Вытирая глаза, Умм Ханафи сказала:
— Пойдёмте-ка в пекарню да приготовим что-нибудь замечательное!
Однако в полночь мать проснулась от звука плача, доносившегося из её комнаты, и побежала к ней, стараясь не разбудить спящего супруга, и обнаружила, что Аиша сидит в темноте и рыдает. Когда та ощутила вблизи себя присутствие матери, она вцепилась в неё и воскликнула:
— Если бы она оставила мне своё дитя, что носила в животе! У меня осталось бы напоминание о ней! В руках моих ничего нет, и мир этот пуст…
Мать обняла её и сказала:
— Я лучше остальных знаю о твоих бедах.

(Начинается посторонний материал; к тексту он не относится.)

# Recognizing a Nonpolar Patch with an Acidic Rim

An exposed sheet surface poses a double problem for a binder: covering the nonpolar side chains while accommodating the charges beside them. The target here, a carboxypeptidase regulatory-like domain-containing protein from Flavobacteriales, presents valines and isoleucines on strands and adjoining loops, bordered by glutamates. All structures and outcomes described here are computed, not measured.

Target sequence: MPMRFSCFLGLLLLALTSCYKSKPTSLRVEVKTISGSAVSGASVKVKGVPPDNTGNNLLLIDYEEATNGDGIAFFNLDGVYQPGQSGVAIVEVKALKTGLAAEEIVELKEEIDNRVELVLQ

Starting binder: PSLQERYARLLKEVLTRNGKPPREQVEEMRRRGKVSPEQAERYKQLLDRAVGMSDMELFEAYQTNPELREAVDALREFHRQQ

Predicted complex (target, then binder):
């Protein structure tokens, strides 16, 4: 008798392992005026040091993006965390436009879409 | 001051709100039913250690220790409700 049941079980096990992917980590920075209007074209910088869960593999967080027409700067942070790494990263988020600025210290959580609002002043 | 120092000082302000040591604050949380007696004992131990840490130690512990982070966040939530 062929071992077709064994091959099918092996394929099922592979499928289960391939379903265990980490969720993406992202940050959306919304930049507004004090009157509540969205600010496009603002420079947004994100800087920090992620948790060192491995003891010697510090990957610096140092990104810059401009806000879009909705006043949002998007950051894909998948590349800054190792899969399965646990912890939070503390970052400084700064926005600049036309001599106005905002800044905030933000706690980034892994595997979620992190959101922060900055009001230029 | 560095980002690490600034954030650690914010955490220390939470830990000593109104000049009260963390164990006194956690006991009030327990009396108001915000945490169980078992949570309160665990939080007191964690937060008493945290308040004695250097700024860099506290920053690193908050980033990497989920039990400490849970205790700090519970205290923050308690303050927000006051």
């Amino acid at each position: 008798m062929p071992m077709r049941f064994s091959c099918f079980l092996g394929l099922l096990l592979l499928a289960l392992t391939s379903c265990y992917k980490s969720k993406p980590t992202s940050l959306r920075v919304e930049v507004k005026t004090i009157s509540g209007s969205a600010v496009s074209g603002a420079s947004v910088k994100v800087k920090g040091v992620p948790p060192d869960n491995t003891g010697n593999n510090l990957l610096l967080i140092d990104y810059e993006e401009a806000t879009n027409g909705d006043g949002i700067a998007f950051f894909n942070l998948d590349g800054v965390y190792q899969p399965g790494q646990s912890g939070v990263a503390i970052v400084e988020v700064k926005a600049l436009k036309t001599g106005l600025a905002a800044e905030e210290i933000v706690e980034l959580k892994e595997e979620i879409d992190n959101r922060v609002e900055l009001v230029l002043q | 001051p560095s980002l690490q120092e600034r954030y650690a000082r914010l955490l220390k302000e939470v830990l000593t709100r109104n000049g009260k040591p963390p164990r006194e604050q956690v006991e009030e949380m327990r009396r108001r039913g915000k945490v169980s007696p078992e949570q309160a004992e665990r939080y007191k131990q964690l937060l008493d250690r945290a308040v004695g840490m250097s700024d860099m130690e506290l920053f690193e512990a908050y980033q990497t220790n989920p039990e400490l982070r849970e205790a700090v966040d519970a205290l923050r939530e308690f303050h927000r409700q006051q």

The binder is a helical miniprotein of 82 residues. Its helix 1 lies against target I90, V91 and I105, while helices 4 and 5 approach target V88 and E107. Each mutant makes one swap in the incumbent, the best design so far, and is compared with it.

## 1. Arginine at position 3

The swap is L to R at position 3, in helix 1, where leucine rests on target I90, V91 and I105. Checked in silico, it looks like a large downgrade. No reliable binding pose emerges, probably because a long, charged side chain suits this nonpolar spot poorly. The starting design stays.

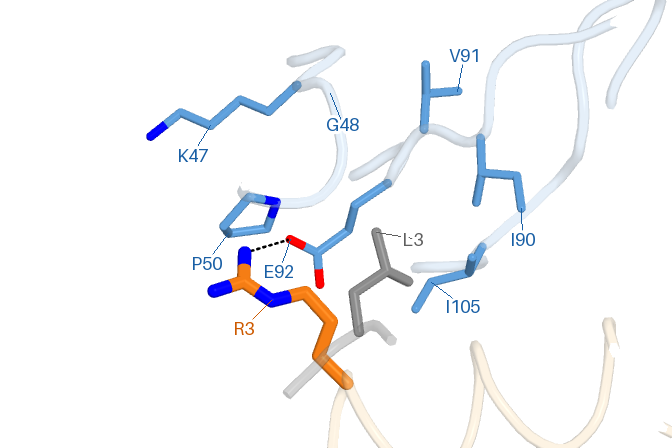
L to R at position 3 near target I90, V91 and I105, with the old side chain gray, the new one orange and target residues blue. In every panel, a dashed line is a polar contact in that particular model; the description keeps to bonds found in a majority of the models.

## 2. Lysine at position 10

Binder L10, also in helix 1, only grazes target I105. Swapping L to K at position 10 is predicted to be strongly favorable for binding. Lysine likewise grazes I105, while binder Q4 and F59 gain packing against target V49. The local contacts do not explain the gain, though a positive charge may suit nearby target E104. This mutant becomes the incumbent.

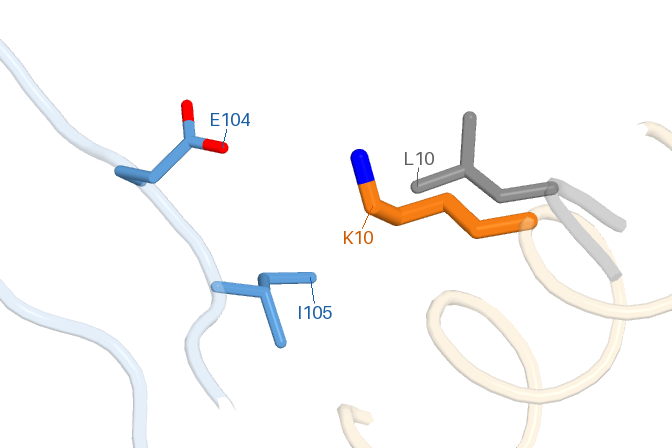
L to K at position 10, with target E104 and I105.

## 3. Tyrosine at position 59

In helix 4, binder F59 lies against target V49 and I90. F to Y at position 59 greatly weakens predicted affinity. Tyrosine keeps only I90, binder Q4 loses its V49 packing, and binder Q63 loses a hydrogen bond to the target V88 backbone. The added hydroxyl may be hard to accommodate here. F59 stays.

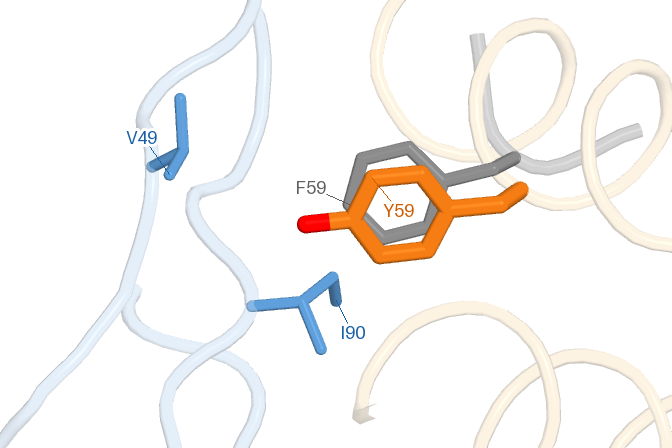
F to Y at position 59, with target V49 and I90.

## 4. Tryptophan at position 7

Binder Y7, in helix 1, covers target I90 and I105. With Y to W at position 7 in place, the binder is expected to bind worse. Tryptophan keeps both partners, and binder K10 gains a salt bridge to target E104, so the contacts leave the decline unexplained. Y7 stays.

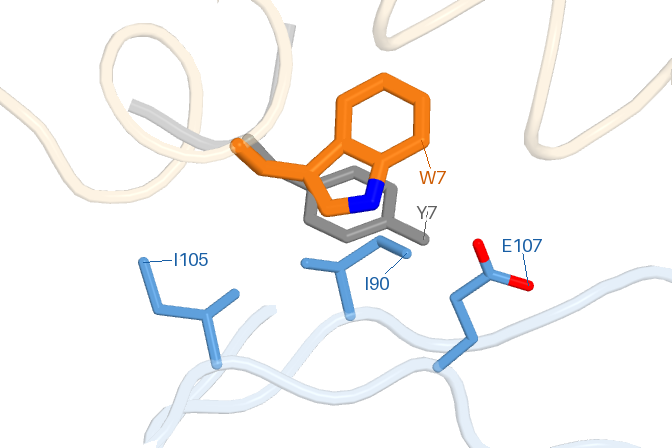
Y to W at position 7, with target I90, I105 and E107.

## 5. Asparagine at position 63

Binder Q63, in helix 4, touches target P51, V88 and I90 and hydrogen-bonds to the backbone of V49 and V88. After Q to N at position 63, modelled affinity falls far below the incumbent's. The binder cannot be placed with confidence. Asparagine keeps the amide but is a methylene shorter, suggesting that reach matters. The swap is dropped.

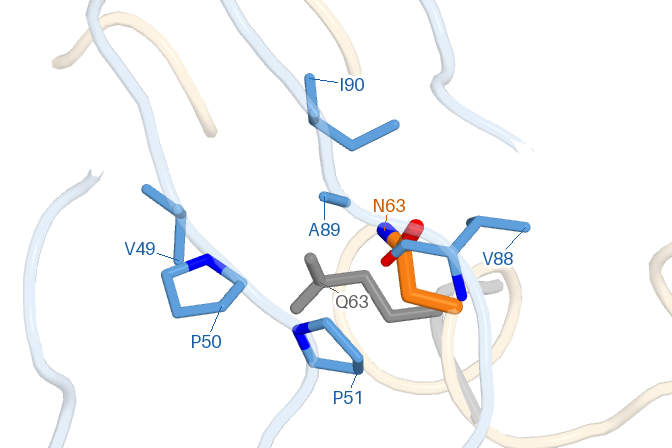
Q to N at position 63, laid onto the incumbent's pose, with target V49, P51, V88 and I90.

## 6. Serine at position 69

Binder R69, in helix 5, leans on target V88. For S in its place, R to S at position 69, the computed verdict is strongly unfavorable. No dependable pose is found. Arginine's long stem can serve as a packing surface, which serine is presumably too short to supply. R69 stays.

Нет утешения для такой скорби. Если бы я могла принести себя в жертву за них! Но Аллах велик, и мудрость Его возвышенна. К чему скорбеть, бедная моя?!
— Всякий раз, когда я засыпаю, я вижу во сне их или свою жизнь тогда…
— Скажи, что Господь наш един. Я сама долго испытывала то же, что и ты. Ты разве забыла о Фахми? Но от верующего, подвергшегося страданию, требуется терпение. Где твоя вера?
Аиша раздражённо воскликнула:
— Моя вера?..
— Да, вспомни свою веру и моли Господа Бога послать тебе милосердное облегчение оттуда, откуда ты даже не ждёшь…
— Милосердие?!.. Где оно, это милосердие, где?